(Exercise data begins)

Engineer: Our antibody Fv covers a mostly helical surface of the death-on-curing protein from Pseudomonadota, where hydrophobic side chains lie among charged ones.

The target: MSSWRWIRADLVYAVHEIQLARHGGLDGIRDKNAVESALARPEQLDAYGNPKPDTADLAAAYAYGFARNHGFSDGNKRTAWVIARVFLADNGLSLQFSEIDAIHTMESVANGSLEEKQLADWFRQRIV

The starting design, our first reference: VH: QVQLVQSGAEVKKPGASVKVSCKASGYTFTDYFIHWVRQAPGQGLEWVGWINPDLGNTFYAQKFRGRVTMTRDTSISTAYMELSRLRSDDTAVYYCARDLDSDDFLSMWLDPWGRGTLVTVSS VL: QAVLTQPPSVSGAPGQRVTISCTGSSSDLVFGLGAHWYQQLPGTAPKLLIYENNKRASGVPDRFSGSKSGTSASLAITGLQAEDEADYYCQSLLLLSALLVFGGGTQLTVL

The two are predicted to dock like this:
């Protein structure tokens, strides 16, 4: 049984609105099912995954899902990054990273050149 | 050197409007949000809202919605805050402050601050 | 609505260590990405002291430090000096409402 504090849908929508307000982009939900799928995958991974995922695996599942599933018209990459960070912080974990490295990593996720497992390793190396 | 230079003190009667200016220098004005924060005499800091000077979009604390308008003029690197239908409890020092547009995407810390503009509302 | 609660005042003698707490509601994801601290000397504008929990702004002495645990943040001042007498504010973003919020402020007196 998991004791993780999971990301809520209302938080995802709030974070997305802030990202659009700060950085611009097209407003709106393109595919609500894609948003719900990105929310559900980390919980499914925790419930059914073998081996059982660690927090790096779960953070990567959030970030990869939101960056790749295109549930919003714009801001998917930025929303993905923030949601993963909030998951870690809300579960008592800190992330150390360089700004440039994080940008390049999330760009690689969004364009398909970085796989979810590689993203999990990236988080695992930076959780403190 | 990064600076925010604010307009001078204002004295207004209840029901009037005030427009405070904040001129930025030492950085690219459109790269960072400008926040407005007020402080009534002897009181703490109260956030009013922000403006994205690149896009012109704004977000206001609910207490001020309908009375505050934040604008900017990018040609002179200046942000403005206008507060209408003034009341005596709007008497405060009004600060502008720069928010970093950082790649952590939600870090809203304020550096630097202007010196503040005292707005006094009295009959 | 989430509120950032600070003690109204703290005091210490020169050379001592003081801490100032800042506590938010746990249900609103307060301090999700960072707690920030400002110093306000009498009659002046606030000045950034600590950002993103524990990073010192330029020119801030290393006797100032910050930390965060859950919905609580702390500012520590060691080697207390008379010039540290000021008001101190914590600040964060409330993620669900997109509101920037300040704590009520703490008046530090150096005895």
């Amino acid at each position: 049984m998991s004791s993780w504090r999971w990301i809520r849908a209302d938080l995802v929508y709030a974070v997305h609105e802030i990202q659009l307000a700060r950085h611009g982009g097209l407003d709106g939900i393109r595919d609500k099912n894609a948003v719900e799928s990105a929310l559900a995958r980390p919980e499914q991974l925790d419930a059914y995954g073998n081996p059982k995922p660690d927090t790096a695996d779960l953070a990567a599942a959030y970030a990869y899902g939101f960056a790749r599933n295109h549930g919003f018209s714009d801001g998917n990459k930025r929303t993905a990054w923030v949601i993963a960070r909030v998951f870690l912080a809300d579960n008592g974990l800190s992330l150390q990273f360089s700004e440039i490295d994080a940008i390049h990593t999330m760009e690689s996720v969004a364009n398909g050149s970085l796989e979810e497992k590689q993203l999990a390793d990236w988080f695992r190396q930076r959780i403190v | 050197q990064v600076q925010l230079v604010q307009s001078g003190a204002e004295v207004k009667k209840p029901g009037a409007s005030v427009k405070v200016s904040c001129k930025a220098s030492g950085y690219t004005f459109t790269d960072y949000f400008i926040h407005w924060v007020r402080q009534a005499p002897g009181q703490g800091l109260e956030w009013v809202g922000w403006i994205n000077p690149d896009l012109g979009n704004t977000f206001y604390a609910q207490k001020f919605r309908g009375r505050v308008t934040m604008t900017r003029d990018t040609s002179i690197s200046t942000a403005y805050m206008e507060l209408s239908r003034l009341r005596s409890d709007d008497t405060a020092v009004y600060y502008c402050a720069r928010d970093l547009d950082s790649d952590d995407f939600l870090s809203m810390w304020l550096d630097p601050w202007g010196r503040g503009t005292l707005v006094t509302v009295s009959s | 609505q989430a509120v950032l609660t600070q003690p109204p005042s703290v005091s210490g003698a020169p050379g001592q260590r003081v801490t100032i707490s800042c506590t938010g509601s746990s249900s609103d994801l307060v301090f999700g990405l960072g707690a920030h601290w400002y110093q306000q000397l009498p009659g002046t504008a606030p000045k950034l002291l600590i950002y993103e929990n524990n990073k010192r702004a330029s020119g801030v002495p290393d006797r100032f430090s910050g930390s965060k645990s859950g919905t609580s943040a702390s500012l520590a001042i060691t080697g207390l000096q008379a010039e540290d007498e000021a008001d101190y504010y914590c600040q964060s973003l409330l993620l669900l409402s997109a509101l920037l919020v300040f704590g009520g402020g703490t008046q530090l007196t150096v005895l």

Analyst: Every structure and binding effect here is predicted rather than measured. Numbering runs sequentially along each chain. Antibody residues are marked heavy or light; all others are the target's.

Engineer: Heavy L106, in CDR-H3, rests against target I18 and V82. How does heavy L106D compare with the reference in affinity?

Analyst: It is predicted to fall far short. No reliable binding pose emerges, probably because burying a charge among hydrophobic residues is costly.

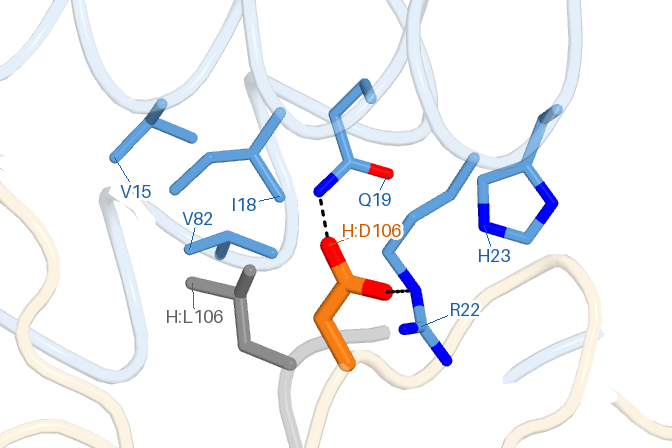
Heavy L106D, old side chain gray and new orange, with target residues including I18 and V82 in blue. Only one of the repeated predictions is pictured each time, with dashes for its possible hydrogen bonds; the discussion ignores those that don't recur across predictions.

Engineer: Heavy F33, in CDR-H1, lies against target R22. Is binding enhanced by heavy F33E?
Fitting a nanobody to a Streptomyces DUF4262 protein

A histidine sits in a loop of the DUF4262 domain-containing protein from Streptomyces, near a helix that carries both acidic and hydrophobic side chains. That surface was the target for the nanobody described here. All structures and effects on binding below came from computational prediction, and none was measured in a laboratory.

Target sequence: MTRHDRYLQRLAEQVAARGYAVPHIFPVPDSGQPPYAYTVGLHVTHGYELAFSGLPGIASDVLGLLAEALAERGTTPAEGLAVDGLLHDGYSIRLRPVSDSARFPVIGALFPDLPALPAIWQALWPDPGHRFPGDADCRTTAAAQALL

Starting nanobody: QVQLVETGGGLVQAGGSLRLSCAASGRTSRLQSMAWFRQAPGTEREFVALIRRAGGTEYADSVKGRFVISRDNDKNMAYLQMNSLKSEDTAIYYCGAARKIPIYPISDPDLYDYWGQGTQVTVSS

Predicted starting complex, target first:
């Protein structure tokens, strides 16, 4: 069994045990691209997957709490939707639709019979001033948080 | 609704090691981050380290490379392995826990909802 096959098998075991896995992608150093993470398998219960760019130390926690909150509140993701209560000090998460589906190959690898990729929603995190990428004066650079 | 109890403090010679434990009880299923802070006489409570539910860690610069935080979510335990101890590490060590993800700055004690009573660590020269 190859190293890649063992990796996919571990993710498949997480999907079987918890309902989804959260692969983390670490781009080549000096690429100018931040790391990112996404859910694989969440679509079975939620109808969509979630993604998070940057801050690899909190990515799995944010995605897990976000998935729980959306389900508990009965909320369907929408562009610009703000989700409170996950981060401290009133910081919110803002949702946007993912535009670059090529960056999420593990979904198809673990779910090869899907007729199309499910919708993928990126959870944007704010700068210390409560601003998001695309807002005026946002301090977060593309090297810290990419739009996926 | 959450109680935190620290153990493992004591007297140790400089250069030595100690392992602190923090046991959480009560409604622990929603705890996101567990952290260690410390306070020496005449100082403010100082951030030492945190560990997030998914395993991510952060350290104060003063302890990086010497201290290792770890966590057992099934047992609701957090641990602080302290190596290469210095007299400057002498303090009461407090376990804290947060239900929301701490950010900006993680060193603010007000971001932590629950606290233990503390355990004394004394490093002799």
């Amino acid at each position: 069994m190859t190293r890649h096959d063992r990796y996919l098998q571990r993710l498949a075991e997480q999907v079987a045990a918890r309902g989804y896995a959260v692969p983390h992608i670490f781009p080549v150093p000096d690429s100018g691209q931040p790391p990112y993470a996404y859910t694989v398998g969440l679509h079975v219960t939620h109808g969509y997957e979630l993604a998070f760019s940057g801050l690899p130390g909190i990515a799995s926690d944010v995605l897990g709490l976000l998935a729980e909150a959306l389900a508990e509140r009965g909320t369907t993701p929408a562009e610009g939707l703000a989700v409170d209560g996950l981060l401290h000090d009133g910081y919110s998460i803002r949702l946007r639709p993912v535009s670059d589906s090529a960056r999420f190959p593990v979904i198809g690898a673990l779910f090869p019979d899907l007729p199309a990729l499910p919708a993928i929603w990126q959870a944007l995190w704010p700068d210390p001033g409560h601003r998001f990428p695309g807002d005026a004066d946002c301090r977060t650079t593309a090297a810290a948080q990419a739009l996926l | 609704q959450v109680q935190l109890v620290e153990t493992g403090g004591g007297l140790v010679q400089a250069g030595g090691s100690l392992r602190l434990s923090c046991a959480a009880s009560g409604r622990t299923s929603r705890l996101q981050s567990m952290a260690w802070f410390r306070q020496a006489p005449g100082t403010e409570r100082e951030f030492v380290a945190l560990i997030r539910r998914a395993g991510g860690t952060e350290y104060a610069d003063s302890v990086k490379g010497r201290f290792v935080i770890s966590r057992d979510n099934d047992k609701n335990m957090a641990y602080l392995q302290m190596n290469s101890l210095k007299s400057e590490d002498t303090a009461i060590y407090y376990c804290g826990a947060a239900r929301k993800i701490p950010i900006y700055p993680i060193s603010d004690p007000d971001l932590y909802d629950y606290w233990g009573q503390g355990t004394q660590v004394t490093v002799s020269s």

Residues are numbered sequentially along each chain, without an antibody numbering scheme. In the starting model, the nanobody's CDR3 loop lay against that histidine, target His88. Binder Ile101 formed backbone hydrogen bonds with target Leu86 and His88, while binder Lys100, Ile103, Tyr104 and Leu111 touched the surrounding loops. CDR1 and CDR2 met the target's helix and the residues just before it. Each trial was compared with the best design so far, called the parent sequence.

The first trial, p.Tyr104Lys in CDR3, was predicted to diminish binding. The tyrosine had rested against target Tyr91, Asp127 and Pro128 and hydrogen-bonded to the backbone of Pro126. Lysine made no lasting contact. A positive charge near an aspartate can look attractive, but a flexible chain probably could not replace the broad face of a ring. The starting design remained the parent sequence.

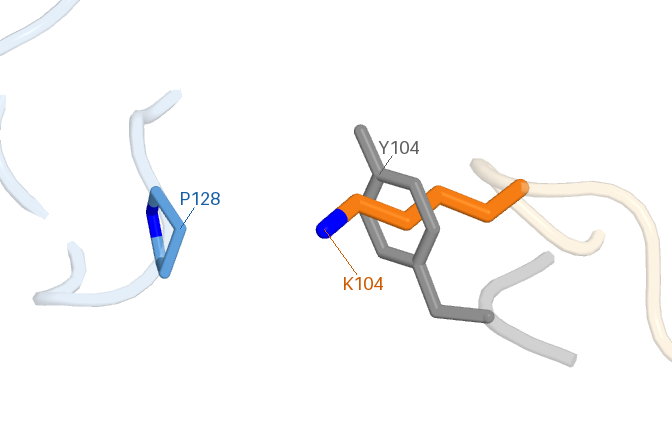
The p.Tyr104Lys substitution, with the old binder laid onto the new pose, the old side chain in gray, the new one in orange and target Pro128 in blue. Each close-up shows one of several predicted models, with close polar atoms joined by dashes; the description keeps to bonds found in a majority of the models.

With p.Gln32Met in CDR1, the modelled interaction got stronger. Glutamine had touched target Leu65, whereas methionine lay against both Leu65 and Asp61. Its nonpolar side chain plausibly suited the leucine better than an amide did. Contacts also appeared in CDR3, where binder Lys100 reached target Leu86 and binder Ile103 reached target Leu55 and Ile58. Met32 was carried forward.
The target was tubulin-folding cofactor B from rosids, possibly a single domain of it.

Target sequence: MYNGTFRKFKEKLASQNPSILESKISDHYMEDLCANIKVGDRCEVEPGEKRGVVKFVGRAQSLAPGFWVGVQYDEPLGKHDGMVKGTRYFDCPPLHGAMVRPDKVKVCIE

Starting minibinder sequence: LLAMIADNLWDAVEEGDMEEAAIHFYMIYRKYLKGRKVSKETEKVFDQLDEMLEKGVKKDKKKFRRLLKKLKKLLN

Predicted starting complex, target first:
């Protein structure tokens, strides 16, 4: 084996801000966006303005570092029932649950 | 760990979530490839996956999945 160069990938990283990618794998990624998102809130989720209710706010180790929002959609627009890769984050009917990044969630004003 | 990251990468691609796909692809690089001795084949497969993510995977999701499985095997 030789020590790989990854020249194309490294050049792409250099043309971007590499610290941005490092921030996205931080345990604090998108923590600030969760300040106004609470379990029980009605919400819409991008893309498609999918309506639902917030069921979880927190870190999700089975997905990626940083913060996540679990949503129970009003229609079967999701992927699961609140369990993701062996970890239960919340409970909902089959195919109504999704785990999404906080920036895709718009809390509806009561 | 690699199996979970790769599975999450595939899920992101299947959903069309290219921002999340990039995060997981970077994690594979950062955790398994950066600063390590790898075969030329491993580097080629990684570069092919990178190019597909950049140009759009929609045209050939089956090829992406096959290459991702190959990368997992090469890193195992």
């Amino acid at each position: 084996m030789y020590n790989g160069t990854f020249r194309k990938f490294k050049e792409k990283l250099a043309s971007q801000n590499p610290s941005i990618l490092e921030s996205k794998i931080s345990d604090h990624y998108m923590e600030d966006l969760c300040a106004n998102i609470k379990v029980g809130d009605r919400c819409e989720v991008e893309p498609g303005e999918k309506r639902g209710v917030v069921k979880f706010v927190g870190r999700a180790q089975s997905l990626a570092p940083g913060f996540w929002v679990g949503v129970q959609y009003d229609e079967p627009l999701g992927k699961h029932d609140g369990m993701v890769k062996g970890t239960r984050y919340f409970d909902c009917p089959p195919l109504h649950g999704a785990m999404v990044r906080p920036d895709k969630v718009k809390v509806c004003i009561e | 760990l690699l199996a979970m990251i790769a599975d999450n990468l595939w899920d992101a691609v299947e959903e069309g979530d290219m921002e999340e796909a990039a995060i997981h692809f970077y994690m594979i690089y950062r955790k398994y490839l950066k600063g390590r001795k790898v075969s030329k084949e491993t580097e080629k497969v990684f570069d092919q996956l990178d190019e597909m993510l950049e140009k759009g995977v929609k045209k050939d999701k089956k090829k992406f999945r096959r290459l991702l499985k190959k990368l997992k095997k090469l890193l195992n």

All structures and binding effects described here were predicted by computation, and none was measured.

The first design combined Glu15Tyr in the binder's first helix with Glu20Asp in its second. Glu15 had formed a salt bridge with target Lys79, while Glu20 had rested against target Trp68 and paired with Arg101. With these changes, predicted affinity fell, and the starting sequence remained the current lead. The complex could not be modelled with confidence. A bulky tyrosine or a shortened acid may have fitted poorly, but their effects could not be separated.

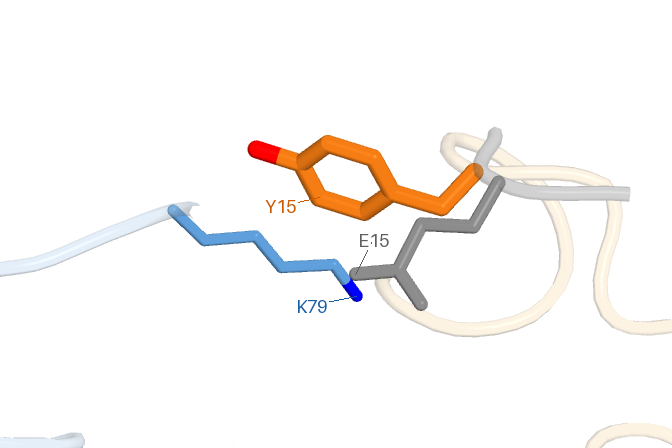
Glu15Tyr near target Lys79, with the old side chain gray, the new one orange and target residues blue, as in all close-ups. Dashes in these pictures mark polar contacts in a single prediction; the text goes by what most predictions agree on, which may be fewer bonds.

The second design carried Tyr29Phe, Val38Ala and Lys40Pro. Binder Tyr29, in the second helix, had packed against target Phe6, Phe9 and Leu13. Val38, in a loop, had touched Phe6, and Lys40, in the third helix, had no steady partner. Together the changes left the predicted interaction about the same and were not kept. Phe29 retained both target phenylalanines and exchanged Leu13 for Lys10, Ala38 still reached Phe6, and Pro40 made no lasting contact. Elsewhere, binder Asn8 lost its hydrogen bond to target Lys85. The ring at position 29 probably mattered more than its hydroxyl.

(Exercise data ends)

Only the lines from the one holding "All structures and binding" through the end of the records belong in the answer, copied exactly and without pictures.

All structures and binding effects described here were predicted by computation, and none was measured.

The first design combined Glu15Tyr in the binder's first helix with Glu20Asp in its second. Glu15 had formed a salt bridge with target Lys79, while Glu20 had rested against target Trp68 and paired with Arg101. With these changes, predicted affinity fell, and the starting sequence remained the current lead. The complex could not be modelled with confidence. A bulky tyrosine or a shortened acid may have fitted poorly, but their effects could not be separated.

Glu15Tyr near target Lys79, with the old side chain gray, the new one orange and target residues blue, as in all close-ups. Dashes in these pictures mark polar contacts in a single prediction; the text goes by what most predictions agree on, which may be fewer bonds.

The second design carried Tyr29Phe, Val38Ala and Lys40Pro. Binder Tyr29, in the second helix, had packed against target Phe6, Phe9 and Leu13. Val38, in a loop, had touched Phe6, and Lys40, in the third helix, had no steady partner. Together the changes left the predicted interaction about the same and were not kept. Phe29 retained both target phenylalanines and exchanged Leu13 for Lys10, Ala38 still reached Phe6, and Pro40 made no lasting contact. Elsewhere, binder Asn8 lost its hydrogen bond to target Lys85. The ring at position 29 probably mattered more than its hydroxyl.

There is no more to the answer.